For each entry, output its words exactly and leave any picture behind.

Excerpted records Start Marker

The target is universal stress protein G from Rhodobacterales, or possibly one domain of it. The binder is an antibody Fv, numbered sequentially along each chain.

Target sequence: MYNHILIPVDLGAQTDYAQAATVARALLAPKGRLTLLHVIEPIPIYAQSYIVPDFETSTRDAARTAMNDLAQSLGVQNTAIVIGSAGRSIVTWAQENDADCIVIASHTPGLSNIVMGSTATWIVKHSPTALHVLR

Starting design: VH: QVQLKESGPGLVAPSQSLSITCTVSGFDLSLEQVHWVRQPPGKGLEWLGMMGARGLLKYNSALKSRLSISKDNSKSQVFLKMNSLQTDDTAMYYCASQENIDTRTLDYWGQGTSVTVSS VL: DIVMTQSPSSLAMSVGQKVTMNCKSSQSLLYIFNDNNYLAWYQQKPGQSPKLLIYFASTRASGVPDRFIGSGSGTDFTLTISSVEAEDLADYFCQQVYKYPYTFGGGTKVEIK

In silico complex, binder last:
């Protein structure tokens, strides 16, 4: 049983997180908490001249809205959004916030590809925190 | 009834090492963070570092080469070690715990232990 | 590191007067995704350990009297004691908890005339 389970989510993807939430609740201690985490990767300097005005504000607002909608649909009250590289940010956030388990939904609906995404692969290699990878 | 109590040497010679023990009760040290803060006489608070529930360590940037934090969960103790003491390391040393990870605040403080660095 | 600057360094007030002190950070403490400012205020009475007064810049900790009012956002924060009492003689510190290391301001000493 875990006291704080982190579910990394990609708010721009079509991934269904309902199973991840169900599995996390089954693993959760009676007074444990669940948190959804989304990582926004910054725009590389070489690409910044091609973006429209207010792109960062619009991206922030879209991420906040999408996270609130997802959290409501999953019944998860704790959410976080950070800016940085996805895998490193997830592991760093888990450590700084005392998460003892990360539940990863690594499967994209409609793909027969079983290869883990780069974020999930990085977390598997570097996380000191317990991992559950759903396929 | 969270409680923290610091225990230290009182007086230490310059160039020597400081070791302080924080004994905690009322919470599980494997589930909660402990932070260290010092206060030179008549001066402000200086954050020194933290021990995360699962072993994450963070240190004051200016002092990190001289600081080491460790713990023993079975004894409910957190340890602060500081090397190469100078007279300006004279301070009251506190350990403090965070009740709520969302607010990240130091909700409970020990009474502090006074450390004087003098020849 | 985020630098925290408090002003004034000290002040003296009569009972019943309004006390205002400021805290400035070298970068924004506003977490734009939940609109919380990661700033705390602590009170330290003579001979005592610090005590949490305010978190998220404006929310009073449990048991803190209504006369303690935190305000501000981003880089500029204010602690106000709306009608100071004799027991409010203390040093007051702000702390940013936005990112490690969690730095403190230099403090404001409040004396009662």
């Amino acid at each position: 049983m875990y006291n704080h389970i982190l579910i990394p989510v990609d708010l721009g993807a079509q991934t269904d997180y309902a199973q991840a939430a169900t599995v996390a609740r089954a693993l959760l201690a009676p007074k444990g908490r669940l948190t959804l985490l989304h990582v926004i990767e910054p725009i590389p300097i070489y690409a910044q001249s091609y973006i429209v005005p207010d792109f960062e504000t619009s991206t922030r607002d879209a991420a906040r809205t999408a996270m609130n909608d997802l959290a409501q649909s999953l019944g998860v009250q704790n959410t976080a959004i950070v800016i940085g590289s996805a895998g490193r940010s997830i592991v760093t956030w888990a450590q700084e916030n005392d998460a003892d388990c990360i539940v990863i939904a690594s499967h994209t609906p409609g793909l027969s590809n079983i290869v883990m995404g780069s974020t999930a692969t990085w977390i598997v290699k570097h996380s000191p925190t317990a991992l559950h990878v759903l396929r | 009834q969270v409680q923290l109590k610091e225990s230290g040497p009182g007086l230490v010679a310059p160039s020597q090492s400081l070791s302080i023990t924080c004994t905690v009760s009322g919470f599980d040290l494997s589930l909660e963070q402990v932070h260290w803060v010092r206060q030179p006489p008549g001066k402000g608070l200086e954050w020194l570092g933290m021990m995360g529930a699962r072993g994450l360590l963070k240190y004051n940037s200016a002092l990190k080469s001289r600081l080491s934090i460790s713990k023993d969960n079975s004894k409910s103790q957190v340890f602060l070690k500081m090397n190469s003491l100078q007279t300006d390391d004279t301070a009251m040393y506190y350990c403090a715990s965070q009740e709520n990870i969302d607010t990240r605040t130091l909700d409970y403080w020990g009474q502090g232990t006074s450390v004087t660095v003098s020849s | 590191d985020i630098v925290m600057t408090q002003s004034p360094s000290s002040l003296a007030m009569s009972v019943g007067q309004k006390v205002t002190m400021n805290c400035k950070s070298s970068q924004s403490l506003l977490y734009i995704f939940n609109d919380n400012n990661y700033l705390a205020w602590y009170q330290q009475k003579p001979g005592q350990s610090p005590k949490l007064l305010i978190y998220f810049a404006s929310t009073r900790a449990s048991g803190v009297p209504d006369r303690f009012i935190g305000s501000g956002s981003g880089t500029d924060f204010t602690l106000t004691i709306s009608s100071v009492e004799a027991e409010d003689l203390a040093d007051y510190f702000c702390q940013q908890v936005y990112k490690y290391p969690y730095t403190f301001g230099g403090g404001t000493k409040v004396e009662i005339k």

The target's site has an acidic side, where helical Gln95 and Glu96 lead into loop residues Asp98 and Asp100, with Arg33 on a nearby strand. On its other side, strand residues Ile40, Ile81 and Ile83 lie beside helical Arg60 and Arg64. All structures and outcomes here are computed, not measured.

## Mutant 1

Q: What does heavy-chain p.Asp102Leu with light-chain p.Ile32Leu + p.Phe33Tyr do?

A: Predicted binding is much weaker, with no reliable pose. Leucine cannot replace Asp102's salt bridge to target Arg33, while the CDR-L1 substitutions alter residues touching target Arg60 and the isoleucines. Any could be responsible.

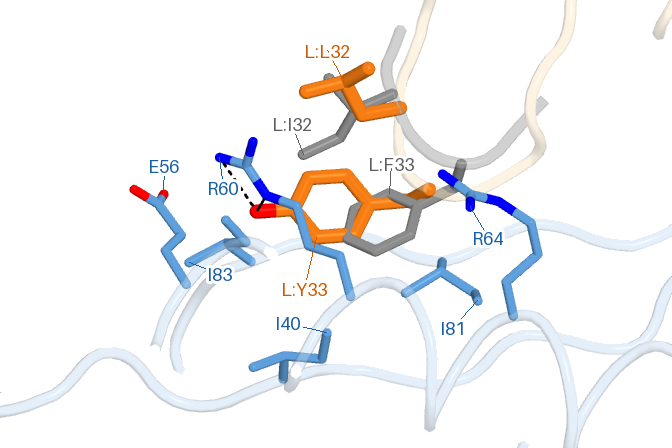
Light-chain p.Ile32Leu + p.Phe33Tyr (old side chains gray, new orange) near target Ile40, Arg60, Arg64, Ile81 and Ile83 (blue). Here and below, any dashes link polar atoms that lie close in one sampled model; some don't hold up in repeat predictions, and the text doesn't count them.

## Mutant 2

Excerpted records End Marker

**Written solution**
The target is universal stress protein G from Rhodobacterales, or possibly one domain of it. The binder is an antibody Fv, numbered sequentially along each chain.

Target sequence: MYNHILIPVDLGAQTDYAQAATVARALLAPKGRLTLLHVIEPIPIYAQSYIVPDFETSTRDAARTAMNDLAQSLGVQNTAIVIGSAGRSIVTWAQENDADCIVIASHTPGLSNIVMGSTATWIVKHSPTALHVLR

Starting design: VH: QVQLKESGPGLVAPSQSLSITCTVSGFDLSLEQVHWVRQPPGKGLEWLGMMGARGLLKYNSALKSRLSISKDNSKSQVFLKMNSLQTDDTAMYYCASQENIDTRTLDYWGQGTSVTVSS VL: DIVMTQSPSSLAMSVGQKVTMNCKSSQSLLYIFNDNNYLAWYQQKPGQSPKLLIYFASTRASGVPDRFIGSGSGTDFTLTISSVEAEDLADYFCQQVYKYPYTFGGGTKVEIK

In silico complex, binder last:
């Protein structure tokens, strides 16, 4: 049983997180908490001249809205959004916030590809925190 | 009834090492963070570092080469070690715990232990 | 590191007067995704350990009297004691908890005339 389970989510993807939430609740201690985490990767300097005005504000607002909608649909009250590289940010956030388990939904609906995404692969290699990878 | 109590040497010679023990009760040290803060006489608070529930360590940037934090969960103790003491390391040393990870605040403080660095 | 600057360094007030002190950070403490400012205020009475007064810049900790009012956002924060009492003689510190290391301001000493 875990006291704080982190579910990394990609708010721009079509991934269904309902199973991840169900599995996390089954693993959760009676007074444990669940948190959804989304990582926004910054725009590389070489690409910044091609973006429209207010792109960062619009991206922030879209991420906040999408996270609130997802959290409501999953019944998860704790959410976080950070800016940085996805895998490193997830592991760093888990450590700084005392998460003892990360539940990863690594499967994209409609793909027969079983290869883990780069974020999930990085977390598997570097996380000191317990991992559950759903396929 | 969270409680923290610091225990230290009182007086230490310059160039020597400081070791302080924080004994905690009322919470599980494997589930909660402990932070260290010092206060030179008549001066402000200086954050020194933290021990995360699962072993994450963070240190004051200016002092990190001289600081080491460790713990023993079975004894409910957190340890602060500081090397190469100078007279300006004279301070009251506190350990403090965070009740709520969302607010990240130091909700409970020990009474502090006074450390004087003098020849 | 985020630098925290408090002003004034000290002040003296009569009972019943309004006390205002400021805290400035070298970068924004506003977490734009939940609109919380990661700033705390602590009170330290003579001979005592610090005590949490305010978190998220404006929310009073449990048991803190209504006369303690935190305000501000981003880089500029204010602690106000709306009608100071004799027991409010203390040093007051702000702390940013936005990112490690969690730095403190230099403090404001409040004396009662």
């Amino acid at each position: 049983m875990y006291n704080h389970i982190l579910i990394p989510v990609d708010l721009g993807a079509q991934t269904d997180y309902a199973q991840a939430a169900t599995v996390a609740r089954a693993l959760l201690a009676p007074k444990g908490r669940l948190t959804l985490l989304h990582v926004i990767e910054p725009i590389p300097i070489y690409a910044q001249s091609y973006i429209v005005p207010d792109f960062e504000t619009s991206t922030r607002d879209a991420a906040r809205t999408a996270m609130n909608d997802l959290a409501q649909s999953l019944g998860v009250q704790n959410t976080a959004i950070v800016i940085g590289s996805a895998g490193r940010s997830i592991v760093t956030w888990a450590q700084e916030n005392d998460a003892d388990c990360i539940v990863i939904a690594s499967h994209t609906p409609g793909l027969s590809n079983i290869v883990m995404g780069s974020t999930a692969t990085w977390i598997v290699k570097h996380s000191p925190t317990a991992l559950h990878v759903l396929r | 009834q969270v409680q923290l109590k610091e225990s230290g040497p009182g007086l230490v010679a310059p160039s020597q090492s400081l070791s302080i023990t924080c004994t905690v009760s009322g919470f599980d040290l494997s589930l909660e963070q402990v932070h260290w803060v010092r206060q030179p006489p008549g001066k402000g608070l200086e954050w020194l570092g933290m021990m995360g529930a699962r072993g994450l360590l963070k240190y004051n940037s200016a002092l990190k080469s001289r600081l080491s934090i460790s713990k023993d969960n079975s004894k409910s103790q957190v340890f602060l070690k500081m090397n190469s003491l100078q007279t300006d390391d004279t301070a009251m040393y506190y350990c403090a715990s965070q009740e709520n990870i969302d607010t990240r605040t130091l909700d409970y403080w020990g009474q502090g232990t006074s450390v004087t660095v003098s020849s | 590191d985020i630098v925290m600057t408090q002003s004034p360094s000290s002040l003296a007030m009569s009972v019943g007067q309004k006390v205002t002190m400021n805290c400035k950070s070298s970068q924004s403490l506003l977490y734009i995704f939940n609109d919380n400012n990661y700033l705390a205020w602590y009170q330290q009475k003579p001979g005592q350990s610090p005590k949490l007064l305010i978190y998220f810049a404006s929310t009073r900790a449990s048991g803190v009297p209504d006369r303690f009012i935190g305000s501000g956002s981003g880089t500029d924060f204010t602690l106000t004691i709306s009608s100071v009492e004799a027991e409010d003689l203390a040093d007051y510190f702000c702390q940013q908890v936005y990112k490690y290391p969690y730095t403190f301001g230099g403090g404001t000493k409040v004396e009662i005339k």

The target's site has an acidic side, where helical Gln95 and Glu96 lead into loop residues Asp98 and Asp100, with Arg33 on a nearby strand. On its other side, strand residues Ile40, Ile81 and Ile83 lie beside helical Arg60 and Arg64. All structures and outcomes here are computed, not measured.

## Mutant 1

Q: What does heavy-chain p.Asp102Leu with light-chain p.Ile32Leu + p.Phe33Tyr do?

A: Predicted binding is much weaker, with no reliable pose. Leucine cannot replace Asp102's salt bridge to target Arg33, while the CDR-L1 substitutions alter residues touching target Arg60 and the isoleucines. Any could be responsible.

Light-chain p.Ile32Leu + p.Phe33Tyr (old side chains gray, new orange) near target Ile40, Arg60, Arg64, Ile81 and Ile83 (blue). Here and below, any dashes link polar atoms that lie close in one sampled model; some don't hold up in repeat predictions, and the text doesn't count them.

## Mutant 2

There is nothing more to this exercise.